What the task requires: Give back all the data exactly as it was written.

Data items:

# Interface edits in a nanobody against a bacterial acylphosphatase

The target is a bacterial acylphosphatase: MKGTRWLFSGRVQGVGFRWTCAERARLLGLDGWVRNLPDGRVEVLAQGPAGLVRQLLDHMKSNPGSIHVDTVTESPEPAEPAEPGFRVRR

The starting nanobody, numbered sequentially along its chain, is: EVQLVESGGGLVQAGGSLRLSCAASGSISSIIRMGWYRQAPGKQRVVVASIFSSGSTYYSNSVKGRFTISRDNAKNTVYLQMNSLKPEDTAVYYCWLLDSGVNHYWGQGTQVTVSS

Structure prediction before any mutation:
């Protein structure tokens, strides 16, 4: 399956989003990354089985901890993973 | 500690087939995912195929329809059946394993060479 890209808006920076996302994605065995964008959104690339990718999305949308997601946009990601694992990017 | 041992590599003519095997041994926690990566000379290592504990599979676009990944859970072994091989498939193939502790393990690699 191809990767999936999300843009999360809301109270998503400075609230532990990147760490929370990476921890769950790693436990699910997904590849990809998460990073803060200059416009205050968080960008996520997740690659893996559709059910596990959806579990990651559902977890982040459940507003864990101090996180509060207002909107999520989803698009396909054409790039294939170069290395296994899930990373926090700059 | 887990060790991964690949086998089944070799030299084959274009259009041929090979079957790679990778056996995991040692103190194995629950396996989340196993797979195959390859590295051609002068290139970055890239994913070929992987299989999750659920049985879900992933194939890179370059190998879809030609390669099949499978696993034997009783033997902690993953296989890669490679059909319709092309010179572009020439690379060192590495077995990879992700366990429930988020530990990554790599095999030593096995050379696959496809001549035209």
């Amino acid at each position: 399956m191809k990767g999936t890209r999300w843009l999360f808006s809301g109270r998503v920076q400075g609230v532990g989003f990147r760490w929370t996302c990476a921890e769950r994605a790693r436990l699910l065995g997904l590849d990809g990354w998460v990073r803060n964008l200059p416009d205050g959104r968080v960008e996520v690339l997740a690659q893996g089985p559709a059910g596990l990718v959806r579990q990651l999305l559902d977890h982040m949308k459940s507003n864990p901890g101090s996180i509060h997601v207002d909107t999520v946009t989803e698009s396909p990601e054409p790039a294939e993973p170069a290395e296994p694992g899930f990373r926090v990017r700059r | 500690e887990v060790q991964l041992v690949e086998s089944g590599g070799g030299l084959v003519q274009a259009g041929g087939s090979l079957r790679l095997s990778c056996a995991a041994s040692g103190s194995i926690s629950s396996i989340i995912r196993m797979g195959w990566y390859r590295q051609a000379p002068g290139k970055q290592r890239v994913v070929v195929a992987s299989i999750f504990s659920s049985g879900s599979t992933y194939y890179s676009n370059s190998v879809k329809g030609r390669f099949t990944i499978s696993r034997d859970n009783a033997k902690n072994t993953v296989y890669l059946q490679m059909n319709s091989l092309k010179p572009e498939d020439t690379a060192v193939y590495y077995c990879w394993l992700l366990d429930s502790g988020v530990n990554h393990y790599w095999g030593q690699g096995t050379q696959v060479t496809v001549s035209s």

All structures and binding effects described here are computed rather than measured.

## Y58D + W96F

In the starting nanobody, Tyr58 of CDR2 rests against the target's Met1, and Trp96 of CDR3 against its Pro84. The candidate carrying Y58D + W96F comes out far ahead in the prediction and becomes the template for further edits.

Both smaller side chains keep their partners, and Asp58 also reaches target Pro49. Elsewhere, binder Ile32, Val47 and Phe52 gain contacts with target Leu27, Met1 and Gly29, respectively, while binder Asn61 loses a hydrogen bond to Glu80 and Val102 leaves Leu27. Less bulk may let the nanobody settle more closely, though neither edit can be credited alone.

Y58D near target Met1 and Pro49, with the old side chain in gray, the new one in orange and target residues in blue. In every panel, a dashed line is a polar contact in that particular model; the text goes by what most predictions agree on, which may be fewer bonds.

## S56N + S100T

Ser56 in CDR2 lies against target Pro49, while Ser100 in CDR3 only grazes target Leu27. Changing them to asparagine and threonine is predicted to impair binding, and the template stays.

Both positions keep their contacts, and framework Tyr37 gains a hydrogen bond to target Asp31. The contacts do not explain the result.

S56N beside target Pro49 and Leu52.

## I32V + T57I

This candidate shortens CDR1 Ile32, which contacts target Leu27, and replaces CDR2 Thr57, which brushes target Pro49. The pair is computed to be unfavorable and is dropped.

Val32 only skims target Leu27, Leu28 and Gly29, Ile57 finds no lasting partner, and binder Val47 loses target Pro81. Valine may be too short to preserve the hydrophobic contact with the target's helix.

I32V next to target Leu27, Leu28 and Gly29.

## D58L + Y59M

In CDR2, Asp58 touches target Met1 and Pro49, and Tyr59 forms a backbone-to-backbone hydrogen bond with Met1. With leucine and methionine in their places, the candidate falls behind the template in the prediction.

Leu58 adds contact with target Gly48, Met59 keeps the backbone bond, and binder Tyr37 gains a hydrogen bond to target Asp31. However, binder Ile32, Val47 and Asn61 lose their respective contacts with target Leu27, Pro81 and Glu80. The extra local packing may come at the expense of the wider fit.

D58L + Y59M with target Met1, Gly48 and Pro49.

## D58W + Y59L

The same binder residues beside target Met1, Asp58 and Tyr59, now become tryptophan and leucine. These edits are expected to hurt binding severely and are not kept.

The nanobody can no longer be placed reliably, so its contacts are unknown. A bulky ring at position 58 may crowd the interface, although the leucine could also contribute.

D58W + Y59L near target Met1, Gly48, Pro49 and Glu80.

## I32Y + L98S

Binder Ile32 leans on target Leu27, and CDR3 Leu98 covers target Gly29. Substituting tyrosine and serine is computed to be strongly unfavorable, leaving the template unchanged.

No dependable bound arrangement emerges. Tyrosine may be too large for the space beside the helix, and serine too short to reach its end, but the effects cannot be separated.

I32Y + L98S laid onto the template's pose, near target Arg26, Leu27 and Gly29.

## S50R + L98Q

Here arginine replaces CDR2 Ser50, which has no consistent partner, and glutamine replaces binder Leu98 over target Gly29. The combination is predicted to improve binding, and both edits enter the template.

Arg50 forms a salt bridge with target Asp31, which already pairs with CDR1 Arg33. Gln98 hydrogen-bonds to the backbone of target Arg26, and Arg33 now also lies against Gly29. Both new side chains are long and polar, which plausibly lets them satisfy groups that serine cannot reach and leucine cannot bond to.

Response to this task:
# Interface edits in a nanobody against a bacterial acylphosphatase

The target is a bacterial acylphosphatase: MKGTRWLFSGRVQGVGFRWTCAERARLLGLDGWVRNLPDGRVEVLAQGPAGLVRQLLDHMKSNPGSIHVDTVTESPEPAEPAEPGFRVRR

The starting nanobody, numbered sequentially along its chain, is: EVQLVESGGGLVQAGGSLRLSCAASGSISSIIRMGWYRQAPGKQRVVVASIFSSGSTYYSNSVKGRFTISRDNAKNTVYLQMNSLKPEDTAVYYCWLLDSGVNHYWGQGTQVTVSS

Structure prediction before any mutation:
């Protein structure tokens, strides 16, 4: 399956989003990354089985901890993973 | 500690087939995912195929329809059946394993060479 890209808006920076996302994605065995964008959104690339990718999305949308997601946009990601694992990017 | 041992590599003519095997041994926690990566000379290592504990599979676009990944859970072994091989498939193939502790393990690699 191809990767999936999300843009999360809301109270998503400075609230532990990147760490929370990476921890769950790693436990699910997904590849990809998460990073803060200059416009205050968080960008996520997740690659893996559709059910596990959806579990990651559902977890982040459940507003864990101090996180509060207002909107999520989803698009396909054409790039294939170069290395296994899930990373926090700059 | 887990060790991964690949086998089944070799030299084959274009259009041929090979079957790679990778056996995991040692103190194995629950396996989340196993797979195959390859590295051609002068290139970055890239994913070929992987299989999750659920049985879900992933194939890179370059190998879809030609390669099949499978696993034997009783033997902690993953296989890669490679059909319709092309010179572009020439690379060192590495077995990879992700366990429930988020530990990554790599095999030593096995050379696959496809001549035209």
């Amino acid at each position: 399956m191809k990767g999936t890209r999300w843009l999360f808006s809301g109270r998503v920076q400075g609230v532990g989003f990147r760490w929370t996302c990476a921890e769950r994605a790693r436990l699910l065995g997904l590849d990809g990354w998460v990073r803060n964008l200059p416009d205050g959104r968080v960008e996520v690339l997740a690659q893996g089985p559709a059910g596990l990718v959806r579990q990651l999305l559902d977890h982040m949308k459940s507003n864990p901890g101090s996180i509060h997601v207002d909107t999520v946009t989803e698009s396909p990601e054409p790039a294939e993973p170069a290395e296994p694992g899930f990373r926090v990017r700059r | 500690e887990v060790q991964l041992v690949e086998s089944g590599g070799g030299l084959v003519q274009a259009g041929g087939s090979l079957r790679l095997s990778c056996a995991a041994s040692g103190s194995i926690s629950s396996i989340i995912r196993m797979g195959w990566y390859r590295q051609a000379p002068g290139k970055q290592r890239v994913v070929v195929a992987s299989i999750f504990s659920s049985g879900s599979t992933y194939y890179s676009n370059s190998v879809k329809g030609r390669f099949t990944i499978s696993r034997d859970n009783a033997k902690n072994t993953v296989y890669l059946q490679m059909n319709s091989l092309k010179p572009e498939d020439t690379a060192v193939y590495y077995c990879w394993l992700l366990d429930s502790g988020v530990n990554h393990y790599w095999g030593q690699g096995t050379q696959v060479t496809v001549s035209s």

All structures and binding effects described here are computed rather than measured.

## Y58D + W96F

In the starting nanobody, Tyr58 of CDR2 rests against the target's Met1, and Trp96 of CDR3 against its Pro84. The candidate carrying Y58D + W96F comes out far ahead in the prediction and becomes the template for further edits.

Both smaller side chains keep their partners, and Asp58 also reaches target Pro49. Elsewhere, binder Ile32, Val47 and Phe52 gain contacts with target Leu27, Met1 and Gly29, respectively, while binder Asn61 loses a hydrogen bond to Glu80 and Val102 leaves Leu27. Less bulk may let the nanobody settle more closely, though neither edit can be credited alone.

Y58D near target Met1 and Pro49, with the old side chain in gray, the new one in orange and target residues in blue. In every panel, a dashed line is a polar contact in that particular model; the text goes by what most predictions agree on, which may be fewer bonds.

## S56N + S100T

Ser56 in CDR2 lies against target Pro49, while Ser100 in CDR3 only grazes target Leu27. Changing them to asparagine and threonine is predicted to impair binding, and the template stays.

Both positions keep their contacts, and framework Tyr37 gains a hydrogen bond to target Asp31. The contacts do not explain the result.

S56N beside target Pro49 and Leu52.

## I32V + T57I

This candidate shortens CDR1 Ile32, which contacts target Leu27, and replaces CDR2 Thr57, which brushes target Pro49. The pair is computed to be unfavorable and is dropped.

Val32 only skims target Leu27, Leu28 and Gly29, Ile57 finds no lasting partner, and binder Val47 loses target Pro81. Valine may be too short to preserve the hydrophobic contact with the target's helix.

I32V next to target Leu27, Leu28 and Gly29.

## D58L + Y59M

In CDR2, Asp58 touches target Met1 and Pro49, and Tyr59 forms a backbone-to-backbone hydrogen bond with Met1. With leucine and methionine in their places, the candidate falls behind the template in the prediction.

Leu58 adds contact with target Gly48, Met59 keeps the backbone bond, and binder Tyr37 gains a hydrogen bond to target Asp31. However, binder Ile32, Val47 and Asn61 lose their respective contacts with target Leu27, Pro81 and Glu80. The extra local packing may come at the expense of the wider fit.

D58L + Y59M with target Met1, Gly48 and Pro49.

## D58W + Y59L

The same binder residues beside target Met1, Asp58 and Tyr59, now become tryptophan and leucine. These edits are expected to hurt binding severely and are not kept.

The nanobody can no longer be placed reliably, so its contacts are unknown. A bulky ring at position 58 may crowd the interface, although the leucine could also contribute.

D58W + Y59L near target Met1, Gly48, Pro49 and Glu80.

## I32Y + L98S

Binder Ile32 leans on target Leu27, and CDR3 Leu98 covers target Gly29. Substituting tyrosine and serine is computed to be strongly unfavorable, leaving the template unchanged.

No dependable bound arrangement emerges. Tyrosine may be too large for the space beside the helix, and serine too short to reach its end, but the effects cannot be separated.

I32Y + L98S laid onto the template's pose, near target Arg26, Leu27 and Gly29.

## S50R + L98Q

Here arginine replaces CDR2 Ser50, which has no consistent partner, and glutamine replaces binder Leu98 over target Gly29. The combination is predicted to improve binding, and both edits enter the template.

Arg50 forms a salt bridge with target Asp31, which already pairs with CDR1 Arg33. Gln98 hydrogen-bonds to the backbone of target Arg26, and Arg33 now also lies against Gly29. Both new side chains are long and polar, which plausibly lets them satisfy groups that serine cannot reach and leucine cannot bond to.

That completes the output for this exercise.